The Nordic dividend, and the fight over the megawatts
Here the map starts to matter, and I will be parochial for a paragraph, because I build from Norway. If power is the binding input, then places with abundant, cheap, low-carbon electricity and a cold climate stop being a rounding error and become a genuine moat. The hyperscalers already see it. OpenAI’s first dedicated European “Stargate” site is Stargate Norway — an Nscale/Aker joint venture at Kvandal near Narvik, targeting 100,000 NVIDIA GPUs by the end of 2026, 230MW of initial capacity with another 290MW planned, powered entirely by hydropower, with direct-to-chip liquid cooling and waste heat fed into district heating.
It is not a one-off. Nscale’s Narvik campus raised $790 million in debt from a syndicate of Nordic banks and signed Microsoft for more than 30,000 next-generation GPUs by 2027. Telenor is scaling a sovereign AI Factory in Oslo from 20 to 40MW with all customer data kept inside Norway. Denmark’s Gefion supercomputer runs 1,528 H100s for drug discovery.

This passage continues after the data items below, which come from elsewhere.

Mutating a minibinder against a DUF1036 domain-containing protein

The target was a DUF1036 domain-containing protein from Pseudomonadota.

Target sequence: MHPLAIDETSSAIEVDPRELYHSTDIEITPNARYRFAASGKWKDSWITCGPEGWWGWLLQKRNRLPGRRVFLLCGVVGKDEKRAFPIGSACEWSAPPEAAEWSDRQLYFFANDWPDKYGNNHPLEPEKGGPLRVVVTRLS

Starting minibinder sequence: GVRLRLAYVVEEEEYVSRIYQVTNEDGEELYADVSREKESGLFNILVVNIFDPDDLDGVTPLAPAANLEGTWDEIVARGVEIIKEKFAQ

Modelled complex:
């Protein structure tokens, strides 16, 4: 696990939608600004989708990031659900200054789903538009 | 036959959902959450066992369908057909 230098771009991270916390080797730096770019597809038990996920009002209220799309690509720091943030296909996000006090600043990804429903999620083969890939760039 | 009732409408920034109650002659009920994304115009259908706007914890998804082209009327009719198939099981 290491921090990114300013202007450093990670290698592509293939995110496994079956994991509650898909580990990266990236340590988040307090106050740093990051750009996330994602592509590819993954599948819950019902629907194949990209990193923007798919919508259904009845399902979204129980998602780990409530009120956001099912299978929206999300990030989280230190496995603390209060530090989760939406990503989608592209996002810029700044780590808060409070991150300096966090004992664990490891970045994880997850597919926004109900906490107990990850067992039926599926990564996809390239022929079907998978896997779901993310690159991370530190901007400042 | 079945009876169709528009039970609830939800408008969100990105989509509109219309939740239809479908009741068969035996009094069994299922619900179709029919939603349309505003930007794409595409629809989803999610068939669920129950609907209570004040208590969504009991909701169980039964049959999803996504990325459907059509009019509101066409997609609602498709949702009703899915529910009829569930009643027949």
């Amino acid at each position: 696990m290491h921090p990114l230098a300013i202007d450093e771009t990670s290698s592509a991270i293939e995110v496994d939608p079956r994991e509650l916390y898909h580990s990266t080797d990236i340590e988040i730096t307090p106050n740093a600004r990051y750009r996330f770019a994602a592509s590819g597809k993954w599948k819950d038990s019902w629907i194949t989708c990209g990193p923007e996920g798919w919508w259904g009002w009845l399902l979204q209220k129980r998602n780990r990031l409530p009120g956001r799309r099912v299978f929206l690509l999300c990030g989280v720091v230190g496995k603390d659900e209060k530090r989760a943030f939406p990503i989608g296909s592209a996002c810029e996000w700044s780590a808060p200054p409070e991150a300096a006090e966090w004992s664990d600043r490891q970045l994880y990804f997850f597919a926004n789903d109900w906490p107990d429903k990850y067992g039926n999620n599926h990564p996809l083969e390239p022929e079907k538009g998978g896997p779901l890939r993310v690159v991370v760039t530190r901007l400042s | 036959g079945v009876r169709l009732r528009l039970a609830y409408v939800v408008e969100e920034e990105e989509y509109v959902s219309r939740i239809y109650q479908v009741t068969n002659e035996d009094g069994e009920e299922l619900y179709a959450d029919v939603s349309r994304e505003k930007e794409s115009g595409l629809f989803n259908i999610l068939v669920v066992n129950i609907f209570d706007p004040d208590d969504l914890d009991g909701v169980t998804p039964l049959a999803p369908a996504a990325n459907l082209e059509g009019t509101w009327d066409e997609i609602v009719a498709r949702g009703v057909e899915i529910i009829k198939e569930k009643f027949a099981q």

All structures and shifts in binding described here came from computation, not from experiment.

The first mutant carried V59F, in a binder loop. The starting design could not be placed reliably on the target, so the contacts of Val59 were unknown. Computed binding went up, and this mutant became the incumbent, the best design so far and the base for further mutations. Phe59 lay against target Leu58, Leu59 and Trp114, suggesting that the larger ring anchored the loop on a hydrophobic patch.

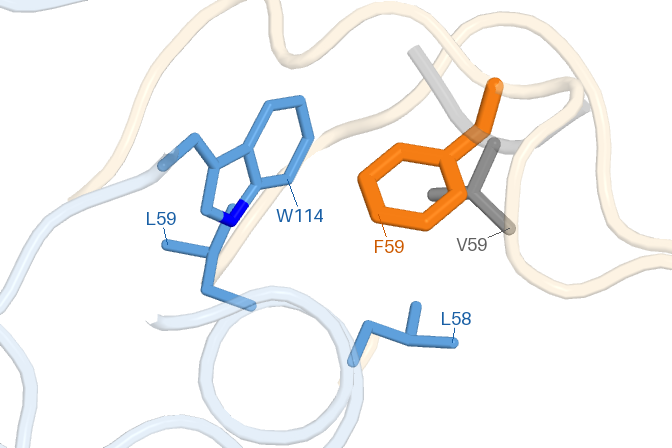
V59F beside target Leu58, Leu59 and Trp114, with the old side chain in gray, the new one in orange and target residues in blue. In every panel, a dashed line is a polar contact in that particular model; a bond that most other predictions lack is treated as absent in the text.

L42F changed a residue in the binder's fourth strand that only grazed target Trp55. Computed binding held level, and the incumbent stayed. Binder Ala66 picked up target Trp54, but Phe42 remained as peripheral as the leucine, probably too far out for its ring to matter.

The Nordic pitch — clean joules, cool air, political stability, and data residency inside the EEA — is precisely the bundle a power-constrained AI industry is short of.
But here is the tension the glossy announcements skip: megawatts are allocated, not free-floating. A campus near Narvik claiming half a gigawatt is half a gigawatt that will not electrify transport, power new industry, or hold down household bills in a country where cheap electricity is treated as a birthright. Power that flows to GPUs does not flow elsewhere, and that trade-off is set to become one of the defining domestic arguments of the coming years — in Norway, and anywhere with grid headroom worth fighting over. Cheap, clean power is a moat only until the queue for it turns political.
How to build for a world where intelligence is nearly free
So what do you do with all of this? I now design every new system on a single assumption: the premium frontier model I pay up for today will be effectively free within eighteen months. That one premise reorganizes the entire strategy.
Stop competing on model access. If the model is a commodity on an eighteen-month clock, it cannot be your moat — everyone will have the same capability for pennies. What does not commoditize is your proprietary data, your evaluation harness, your workflow integration, and the hard-won context of your domain. Build the moat there, not on which API key you happen to hold.
Architect with the cost curve, not against it: route the overwhelming majority of routine calls to cheap open-weight or small specialized models, and reserve the expensive frontier for the reasoning that genuinely needs it. A system that sends every request to the most capable model available is not sophisticated — it is one whose margins get eaten alive the moment it scales.
Price on outcomes. If your own cost of goods is variable inference, per-seat billing is a slow-motion margin trap; align what you charge with what it costs to deliver. And treat power as strategy, not facilities — where your inference runs, what it costs per megawatt-hour, how clean it is, and which regulator governs the data are becoming architectural decisions, not procurement afterthoughts.
The winners of the next phase will not be the organizations with access to the best model. Everyone will have that. They will be the ones who own the data the model runs on, who price for the value it creates, and who can actually secure the electricity to run it. The price of intelligence is collapsing. Plan as if it has already hit zero — then go and find what is still scarce.